Изобразив Сергея Павловича у самого края холста в «пол-оборота», Бакст позволяет нам насладиться лицезрением
элегантной внешности портретируемого, а с другой стороны — приоткрывает
пространство дальнего плана и дает возможность рассмотреть интерьер петербургской квартиры.
Там, в глубине освещенного кабинета можно увидеть мольберт и картины на стене, что сразу вызывает цепь ассоциаций: за плечами Дягилева — «Мир искусства», историко-художественная выставка русских портретов в Таврическом дворце, а он, словно выступивший на авансцену, рвется к новой деятельности, его ждут зарубежные театральные триумфы.

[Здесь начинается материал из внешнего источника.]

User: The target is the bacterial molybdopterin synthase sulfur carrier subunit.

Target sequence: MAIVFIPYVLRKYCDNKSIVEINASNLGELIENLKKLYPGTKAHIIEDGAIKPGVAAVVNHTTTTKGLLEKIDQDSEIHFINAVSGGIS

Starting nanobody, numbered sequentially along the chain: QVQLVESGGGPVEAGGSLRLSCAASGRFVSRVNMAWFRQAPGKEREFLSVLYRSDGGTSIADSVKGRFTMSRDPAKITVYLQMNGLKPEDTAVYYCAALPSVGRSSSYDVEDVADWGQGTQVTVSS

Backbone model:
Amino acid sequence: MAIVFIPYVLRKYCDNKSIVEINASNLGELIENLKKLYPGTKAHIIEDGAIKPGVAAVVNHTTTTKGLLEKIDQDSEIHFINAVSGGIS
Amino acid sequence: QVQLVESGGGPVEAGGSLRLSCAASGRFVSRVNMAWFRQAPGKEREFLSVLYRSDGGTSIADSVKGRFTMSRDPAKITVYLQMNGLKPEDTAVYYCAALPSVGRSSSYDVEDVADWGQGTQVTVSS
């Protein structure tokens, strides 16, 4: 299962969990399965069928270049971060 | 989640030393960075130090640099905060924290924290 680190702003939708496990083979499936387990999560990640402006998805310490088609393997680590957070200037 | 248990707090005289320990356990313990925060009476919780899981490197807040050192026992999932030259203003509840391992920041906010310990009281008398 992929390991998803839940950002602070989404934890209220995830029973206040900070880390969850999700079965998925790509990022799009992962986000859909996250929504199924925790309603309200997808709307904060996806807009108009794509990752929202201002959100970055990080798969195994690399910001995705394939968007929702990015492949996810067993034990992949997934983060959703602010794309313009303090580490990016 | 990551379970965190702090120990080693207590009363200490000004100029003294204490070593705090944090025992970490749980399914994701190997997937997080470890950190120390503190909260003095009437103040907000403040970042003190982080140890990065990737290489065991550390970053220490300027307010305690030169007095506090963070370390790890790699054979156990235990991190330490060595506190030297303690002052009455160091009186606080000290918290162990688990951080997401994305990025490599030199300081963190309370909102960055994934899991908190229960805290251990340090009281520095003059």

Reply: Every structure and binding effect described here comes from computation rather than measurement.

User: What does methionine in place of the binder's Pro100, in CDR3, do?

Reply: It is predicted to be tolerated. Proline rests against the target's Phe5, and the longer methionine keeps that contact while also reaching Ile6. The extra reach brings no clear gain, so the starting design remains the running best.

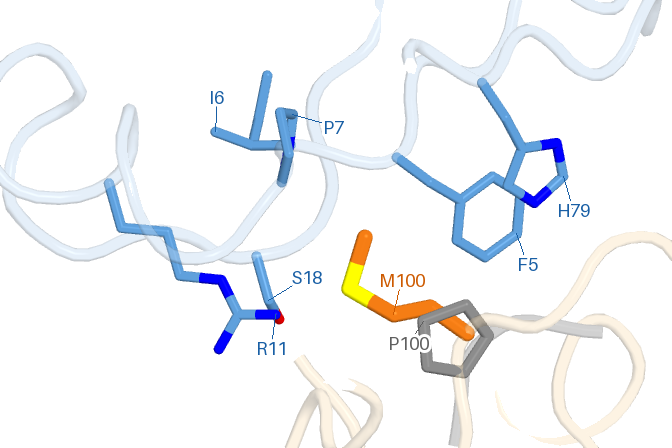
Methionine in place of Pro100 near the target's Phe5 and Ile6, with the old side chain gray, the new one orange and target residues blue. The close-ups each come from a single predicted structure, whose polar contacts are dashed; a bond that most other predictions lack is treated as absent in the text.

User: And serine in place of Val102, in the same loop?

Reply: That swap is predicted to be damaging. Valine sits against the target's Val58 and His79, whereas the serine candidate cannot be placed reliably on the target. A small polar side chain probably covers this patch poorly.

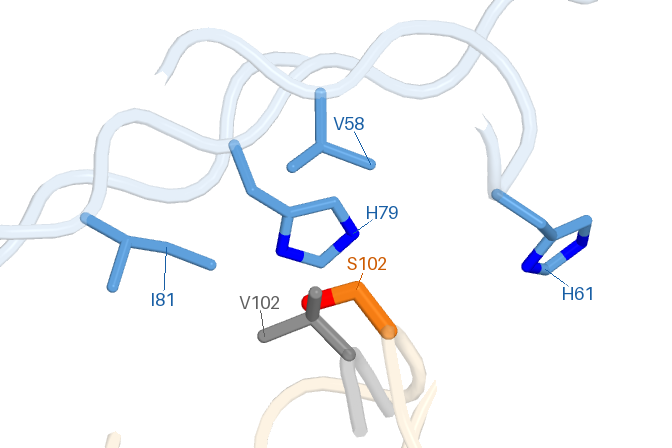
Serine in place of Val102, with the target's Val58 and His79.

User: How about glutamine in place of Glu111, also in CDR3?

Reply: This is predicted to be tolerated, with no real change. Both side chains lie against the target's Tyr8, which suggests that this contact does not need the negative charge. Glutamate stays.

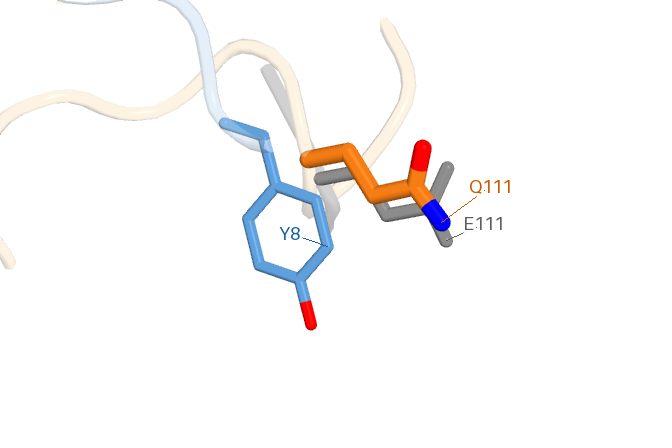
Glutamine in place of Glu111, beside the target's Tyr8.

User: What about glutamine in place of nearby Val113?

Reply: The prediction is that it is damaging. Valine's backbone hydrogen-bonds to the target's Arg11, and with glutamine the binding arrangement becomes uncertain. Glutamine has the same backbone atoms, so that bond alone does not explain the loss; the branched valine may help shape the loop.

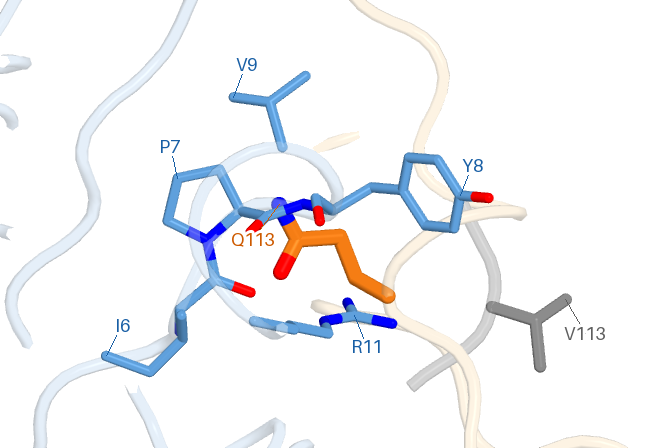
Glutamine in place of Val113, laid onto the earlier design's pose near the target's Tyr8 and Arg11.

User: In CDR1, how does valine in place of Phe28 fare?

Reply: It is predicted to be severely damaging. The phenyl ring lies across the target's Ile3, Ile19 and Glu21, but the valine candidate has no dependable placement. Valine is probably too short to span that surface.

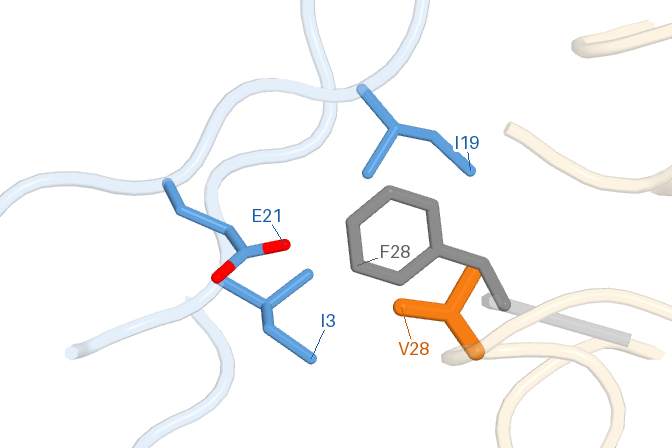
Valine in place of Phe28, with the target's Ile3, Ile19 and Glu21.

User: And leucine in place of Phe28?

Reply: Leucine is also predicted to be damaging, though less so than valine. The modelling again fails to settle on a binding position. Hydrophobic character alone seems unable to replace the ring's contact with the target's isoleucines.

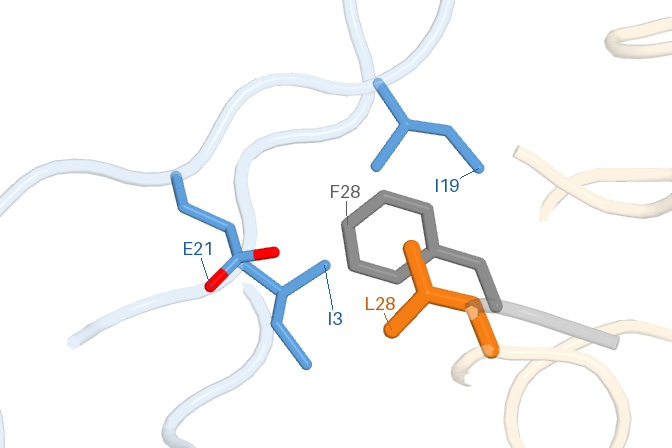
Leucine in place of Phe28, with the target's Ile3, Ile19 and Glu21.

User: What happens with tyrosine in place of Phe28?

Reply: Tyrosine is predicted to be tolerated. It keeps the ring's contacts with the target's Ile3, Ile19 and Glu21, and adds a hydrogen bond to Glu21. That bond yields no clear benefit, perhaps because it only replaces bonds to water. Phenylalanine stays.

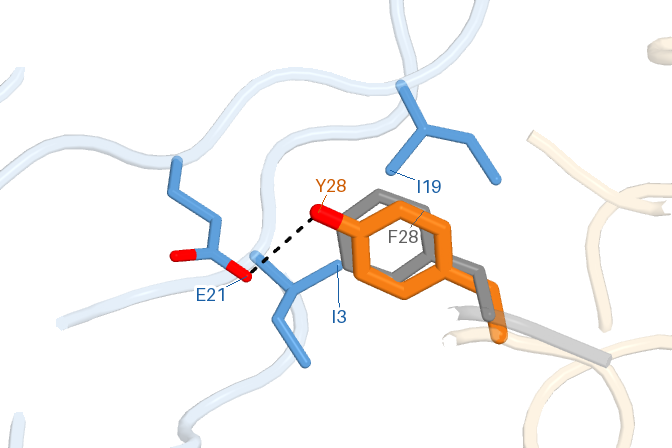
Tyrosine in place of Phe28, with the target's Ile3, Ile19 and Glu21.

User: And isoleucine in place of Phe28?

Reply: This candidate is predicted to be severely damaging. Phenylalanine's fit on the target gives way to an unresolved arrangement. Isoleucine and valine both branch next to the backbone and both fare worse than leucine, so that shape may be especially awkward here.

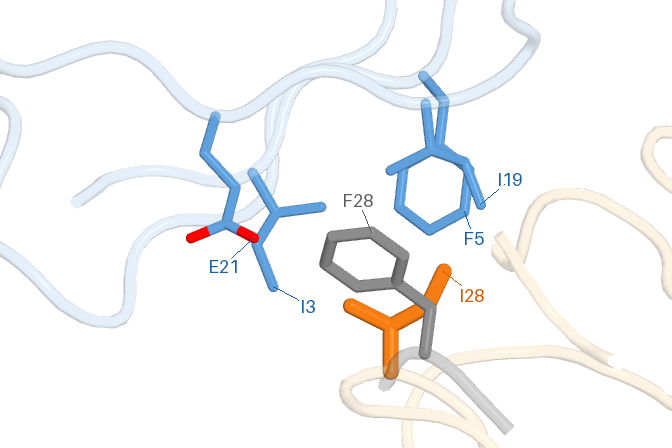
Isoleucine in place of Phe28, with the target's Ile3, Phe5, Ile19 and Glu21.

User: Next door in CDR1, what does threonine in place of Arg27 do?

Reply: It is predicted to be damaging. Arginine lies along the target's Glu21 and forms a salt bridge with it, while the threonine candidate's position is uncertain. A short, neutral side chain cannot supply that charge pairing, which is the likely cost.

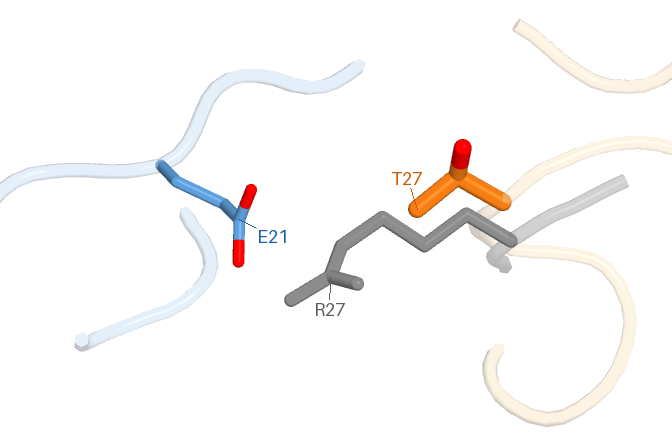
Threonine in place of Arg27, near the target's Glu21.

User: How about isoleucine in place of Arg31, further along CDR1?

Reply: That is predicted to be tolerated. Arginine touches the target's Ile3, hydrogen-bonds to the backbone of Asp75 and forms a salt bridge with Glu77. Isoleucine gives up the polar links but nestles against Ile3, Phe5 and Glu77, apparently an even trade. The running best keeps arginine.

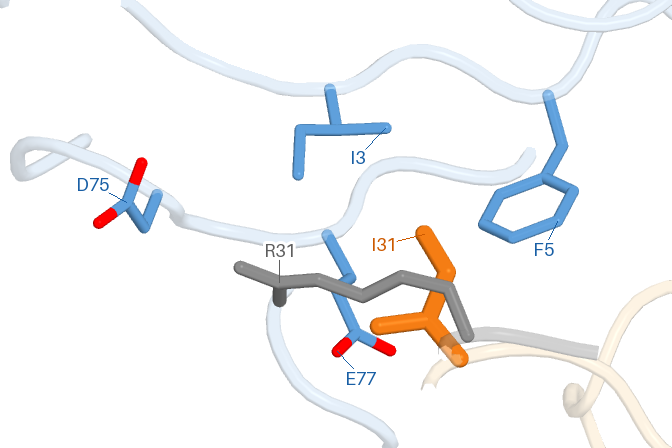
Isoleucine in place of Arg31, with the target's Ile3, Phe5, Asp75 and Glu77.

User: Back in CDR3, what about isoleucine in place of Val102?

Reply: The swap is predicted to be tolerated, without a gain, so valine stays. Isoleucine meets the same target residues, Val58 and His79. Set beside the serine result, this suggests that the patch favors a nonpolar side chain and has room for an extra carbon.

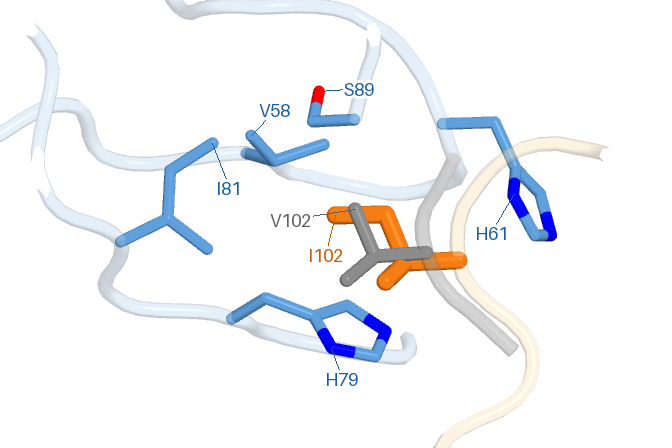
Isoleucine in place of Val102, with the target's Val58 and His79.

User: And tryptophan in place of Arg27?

Как будто влекомый временем-судьбой отодвинулся темно-синий, почти черный занавес, на котором особенно выразительным кажется обращенное к зрителю чувственное, на первый взгляд, высокомерное лицо «светского денди», «надменного виконта», «чаровника и шармера». Но сквозь маску монументальности и несокрушимой крепости, можно углядеть живые человеческие черты: в уголках жестко-очерченных губ — не то улыбку, не то игру нервов нежности, а в глазах — святую грусть, доброту и, как отмечал Серж Лифарь, неожиданную сентиментальность.
Интимная нота образа усилена присутствием в портрете, преданной своему питомцу, старушки-няни Авдотьи. Она тонкой ниточкой памяти соединяет два далеких берега стремительного потока дягилевской жизни: счастливое детство в Перми и блистательное будущее в Париже. Между ними — 15 лет петербургской жизни.